At the time of my departure from New Mexico, my grandmother and I were the only ones living on the ranch. I knew intuitively that on my return, this place would never be the same. The canyon walls enveloped her formidable form in my perspective, absorbing her while also managing to convey a sense of protection to her inevitable fragility in their shadows.
I know if she were alive today, my grandmother, would be the first to tell me to stop wallowing and that I am not a failure. Those are not words that I can provide evidence for but I feel this and know it to be true.
November 24, 2009 at 10:33pm
I clipped her fingernails the night before I left. Her hands were too arthritic to do this or see doing it very well. I combed her hair, sweeping it up & over the back of her head & pushing it up into to her unique puffs and waves. Morning is blue tears, dust & her image looking at mine in the rearview mirror for tears & one last glimpse of this receding desert tide of change. She bends finally, reaching for her yard broom.
Grandma is always in my rear view mirror.
Finally the exercises have led to words and memories that I have never expressed—observations on the incredible natural world–some of which I have seen firsthand.
January 21, 2010 at 11:53am
I discovered the “migration of the baby cherry toads” after standing in a dry dirt pond and curiously turning over a huge slate-like clod. Literally hundreds of baby red dotted toads came hopping out of their damp dirty home. They were happy to see me I thought. I picked up one of the little Mr.’s and told him about the cherry agate covered hills of Peacock Canyon. One day you will be a beautiful stone.
The most recent status post describes my little sister and our unique bond as playmates. Its imagery symbolizes my readiness to start using my language muscle a bit beyond the boundary of this exercise. The resident grief, fear and confusion are being replaced with other more hopeful images.
February 15, 2010 at 12:15pm
She dreamed of her sister. They played house among the wind break of Elms on the south side of Grandma’s home. One busied her self with creating imaginary walls and rooms and the other perfected her ability to swing from one high branch to another against the eternal turquoise sky.
That turquoise sky is an image we all possess in our personal landscape vernacular and our experience with this sky is intimate and familiar. It does not require description.

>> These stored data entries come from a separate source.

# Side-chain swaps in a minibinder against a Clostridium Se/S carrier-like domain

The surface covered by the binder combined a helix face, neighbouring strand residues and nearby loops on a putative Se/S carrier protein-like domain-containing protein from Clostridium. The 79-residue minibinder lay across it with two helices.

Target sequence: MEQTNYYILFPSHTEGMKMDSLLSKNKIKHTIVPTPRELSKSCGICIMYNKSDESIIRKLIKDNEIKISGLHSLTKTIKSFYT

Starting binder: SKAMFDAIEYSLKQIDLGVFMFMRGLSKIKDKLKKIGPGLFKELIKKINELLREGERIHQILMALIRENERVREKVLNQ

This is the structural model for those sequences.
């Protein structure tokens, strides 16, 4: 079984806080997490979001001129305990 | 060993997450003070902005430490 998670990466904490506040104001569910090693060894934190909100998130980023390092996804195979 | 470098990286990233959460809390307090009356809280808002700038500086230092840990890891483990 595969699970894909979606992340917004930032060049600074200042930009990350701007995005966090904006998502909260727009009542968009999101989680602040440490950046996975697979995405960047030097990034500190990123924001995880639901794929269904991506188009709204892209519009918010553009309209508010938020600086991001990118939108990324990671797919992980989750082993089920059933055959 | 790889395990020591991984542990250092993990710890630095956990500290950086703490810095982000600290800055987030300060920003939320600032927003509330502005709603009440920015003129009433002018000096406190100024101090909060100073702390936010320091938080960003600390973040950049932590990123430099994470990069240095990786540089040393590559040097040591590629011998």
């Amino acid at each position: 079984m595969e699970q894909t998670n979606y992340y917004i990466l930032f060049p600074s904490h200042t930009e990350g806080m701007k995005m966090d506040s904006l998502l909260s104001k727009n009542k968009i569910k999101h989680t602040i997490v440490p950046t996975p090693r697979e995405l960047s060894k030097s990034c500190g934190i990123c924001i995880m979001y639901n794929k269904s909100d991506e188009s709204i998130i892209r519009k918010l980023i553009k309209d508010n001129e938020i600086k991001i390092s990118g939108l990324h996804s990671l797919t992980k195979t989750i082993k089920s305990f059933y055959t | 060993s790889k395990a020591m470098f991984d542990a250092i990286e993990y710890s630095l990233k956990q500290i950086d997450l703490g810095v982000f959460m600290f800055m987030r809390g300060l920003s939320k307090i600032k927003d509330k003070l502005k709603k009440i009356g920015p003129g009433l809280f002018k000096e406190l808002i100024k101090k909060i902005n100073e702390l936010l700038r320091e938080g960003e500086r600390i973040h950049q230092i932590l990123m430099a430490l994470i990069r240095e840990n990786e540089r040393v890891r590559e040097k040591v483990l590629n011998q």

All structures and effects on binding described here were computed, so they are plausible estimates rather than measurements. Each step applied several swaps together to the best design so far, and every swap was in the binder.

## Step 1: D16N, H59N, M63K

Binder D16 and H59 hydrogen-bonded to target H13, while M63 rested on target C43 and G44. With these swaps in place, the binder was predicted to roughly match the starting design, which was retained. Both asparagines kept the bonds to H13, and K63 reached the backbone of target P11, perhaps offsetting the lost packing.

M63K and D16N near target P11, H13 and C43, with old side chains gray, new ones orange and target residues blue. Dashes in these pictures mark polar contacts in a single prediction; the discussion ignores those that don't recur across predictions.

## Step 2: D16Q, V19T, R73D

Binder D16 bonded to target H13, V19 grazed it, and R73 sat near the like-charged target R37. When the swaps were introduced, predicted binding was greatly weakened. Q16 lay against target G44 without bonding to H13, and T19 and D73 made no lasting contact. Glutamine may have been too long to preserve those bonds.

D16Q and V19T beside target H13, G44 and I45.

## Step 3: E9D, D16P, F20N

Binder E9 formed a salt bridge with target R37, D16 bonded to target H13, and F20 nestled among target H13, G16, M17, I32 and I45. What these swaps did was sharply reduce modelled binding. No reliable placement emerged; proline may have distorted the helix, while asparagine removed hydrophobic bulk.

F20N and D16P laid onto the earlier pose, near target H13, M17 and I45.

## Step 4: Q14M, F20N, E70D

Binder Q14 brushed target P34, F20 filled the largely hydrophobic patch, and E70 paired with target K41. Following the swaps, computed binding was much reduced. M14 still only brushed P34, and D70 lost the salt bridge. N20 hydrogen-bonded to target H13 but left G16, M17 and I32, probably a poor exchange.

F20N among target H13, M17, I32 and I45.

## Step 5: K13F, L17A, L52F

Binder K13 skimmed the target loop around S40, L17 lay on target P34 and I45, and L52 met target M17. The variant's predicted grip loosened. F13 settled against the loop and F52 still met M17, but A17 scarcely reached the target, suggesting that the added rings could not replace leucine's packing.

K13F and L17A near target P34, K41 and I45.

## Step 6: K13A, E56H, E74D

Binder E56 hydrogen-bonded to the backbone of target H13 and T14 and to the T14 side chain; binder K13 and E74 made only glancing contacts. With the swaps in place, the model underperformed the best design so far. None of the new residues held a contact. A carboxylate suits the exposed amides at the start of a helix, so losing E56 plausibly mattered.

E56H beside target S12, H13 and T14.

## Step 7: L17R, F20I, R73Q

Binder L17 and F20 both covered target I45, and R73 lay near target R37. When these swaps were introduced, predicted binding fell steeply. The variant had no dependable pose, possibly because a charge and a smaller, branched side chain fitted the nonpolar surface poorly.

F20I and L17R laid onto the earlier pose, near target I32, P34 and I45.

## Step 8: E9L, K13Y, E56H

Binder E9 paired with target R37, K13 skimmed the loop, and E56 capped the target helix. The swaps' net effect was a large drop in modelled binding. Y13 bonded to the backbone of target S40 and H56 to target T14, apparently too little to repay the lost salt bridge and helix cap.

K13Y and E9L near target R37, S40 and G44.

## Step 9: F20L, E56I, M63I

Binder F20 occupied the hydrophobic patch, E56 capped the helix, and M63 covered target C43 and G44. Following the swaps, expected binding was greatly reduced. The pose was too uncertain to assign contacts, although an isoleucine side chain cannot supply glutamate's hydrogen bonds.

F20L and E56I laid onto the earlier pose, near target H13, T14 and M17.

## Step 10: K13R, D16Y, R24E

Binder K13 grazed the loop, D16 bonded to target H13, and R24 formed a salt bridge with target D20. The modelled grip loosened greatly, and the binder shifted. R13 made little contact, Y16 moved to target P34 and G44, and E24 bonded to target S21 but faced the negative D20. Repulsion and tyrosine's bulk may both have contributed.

It was this particular sky that was there when I photographed my mother kneeling on that hallowed ground in the shade of the peach tree and on the morning when I said goodbye to my grandmother and drove away so hesitantly, watching her in my rearview mirror.

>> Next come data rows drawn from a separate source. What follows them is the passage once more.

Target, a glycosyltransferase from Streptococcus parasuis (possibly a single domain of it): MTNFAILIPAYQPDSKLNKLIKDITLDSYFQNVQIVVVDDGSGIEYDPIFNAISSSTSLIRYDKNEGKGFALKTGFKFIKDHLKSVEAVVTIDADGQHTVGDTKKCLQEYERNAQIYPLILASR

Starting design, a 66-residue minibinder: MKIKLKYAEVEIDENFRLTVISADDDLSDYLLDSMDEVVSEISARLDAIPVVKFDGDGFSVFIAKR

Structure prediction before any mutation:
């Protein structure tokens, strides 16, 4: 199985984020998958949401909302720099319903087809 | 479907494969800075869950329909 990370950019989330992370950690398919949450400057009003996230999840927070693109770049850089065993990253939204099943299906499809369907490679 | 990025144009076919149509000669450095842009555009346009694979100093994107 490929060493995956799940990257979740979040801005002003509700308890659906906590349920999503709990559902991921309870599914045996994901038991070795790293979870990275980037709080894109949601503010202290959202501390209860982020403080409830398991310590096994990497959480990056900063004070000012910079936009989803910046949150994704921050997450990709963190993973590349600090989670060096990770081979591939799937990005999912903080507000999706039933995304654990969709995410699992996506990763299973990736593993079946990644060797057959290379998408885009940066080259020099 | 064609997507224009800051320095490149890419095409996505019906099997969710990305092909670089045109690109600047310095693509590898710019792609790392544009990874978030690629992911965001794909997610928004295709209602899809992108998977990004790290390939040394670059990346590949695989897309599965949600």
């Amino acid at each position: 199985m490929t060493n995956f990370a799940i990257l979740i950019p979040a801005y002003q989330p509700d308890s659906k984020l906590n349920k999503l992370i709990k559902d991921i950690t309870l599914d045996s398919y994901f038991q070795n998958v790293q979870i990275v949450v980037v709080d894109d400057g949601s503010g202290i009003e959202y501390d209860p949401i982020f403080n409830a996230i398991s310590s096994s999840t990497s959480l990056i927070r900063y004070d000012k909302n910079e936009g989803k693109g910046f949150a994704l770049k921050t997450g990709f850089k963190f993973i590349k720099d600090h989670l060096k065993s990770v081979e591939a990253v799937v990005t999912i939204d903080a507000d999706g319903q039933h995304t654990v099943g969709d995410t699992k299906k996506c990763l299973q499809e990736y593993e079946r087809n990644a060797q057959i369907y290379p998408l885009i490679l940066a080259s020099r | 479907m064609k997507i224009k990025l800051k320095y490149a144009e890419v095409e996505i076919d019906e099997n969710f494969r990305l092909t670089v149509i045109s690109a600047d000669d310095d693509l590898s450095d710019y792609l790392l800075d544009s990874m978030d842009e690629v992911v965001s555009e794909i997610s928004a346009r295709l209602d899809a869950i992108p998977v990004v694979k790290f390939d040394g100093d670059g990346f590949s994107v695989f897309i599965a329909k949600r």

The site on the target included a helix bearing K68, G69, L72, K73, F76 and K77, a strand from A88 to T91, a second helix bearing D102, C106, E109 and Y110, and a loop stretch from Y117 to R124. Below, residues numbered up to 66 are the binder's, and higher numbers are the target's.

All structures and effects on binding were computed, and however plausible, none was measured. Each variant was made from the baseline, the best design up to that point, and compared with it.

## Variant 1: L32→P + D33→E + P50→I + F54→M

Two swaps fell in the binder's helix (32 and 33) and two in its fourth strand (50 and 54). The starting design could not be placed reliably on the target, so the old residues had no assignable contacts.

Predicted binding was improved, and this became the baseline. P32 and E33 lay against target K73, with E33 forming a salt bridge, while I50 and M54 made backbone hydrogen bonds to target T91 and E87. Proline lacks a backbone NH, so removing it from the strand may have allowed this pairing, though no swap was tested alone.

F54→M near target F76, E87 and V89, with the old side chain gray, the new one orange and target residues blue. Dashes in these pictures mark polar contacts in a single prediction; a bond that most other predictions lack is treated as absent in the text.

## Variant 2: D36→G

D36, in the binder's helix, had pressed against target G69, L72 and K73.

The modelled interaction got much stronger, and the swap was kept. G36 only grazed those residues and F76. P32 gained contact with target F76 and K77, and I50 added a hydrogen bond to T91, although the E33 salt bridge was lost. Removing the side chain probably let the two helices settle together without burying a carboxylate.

The practice of swinging from branch to branch is a fearless exercise that requires some sense of play. It is this quality that best describes the creative process for me– finding the most suitable conduit for expressing an emotion or experience. It is a process that provides for the language of play against the backdrop of a limitless sky but more important still, is its capacity for linking the images of healing to a breathless moment when one hand lets go so that the lead hand can reach farther and for a split second one is flying between hand holds in weightless exhilaration.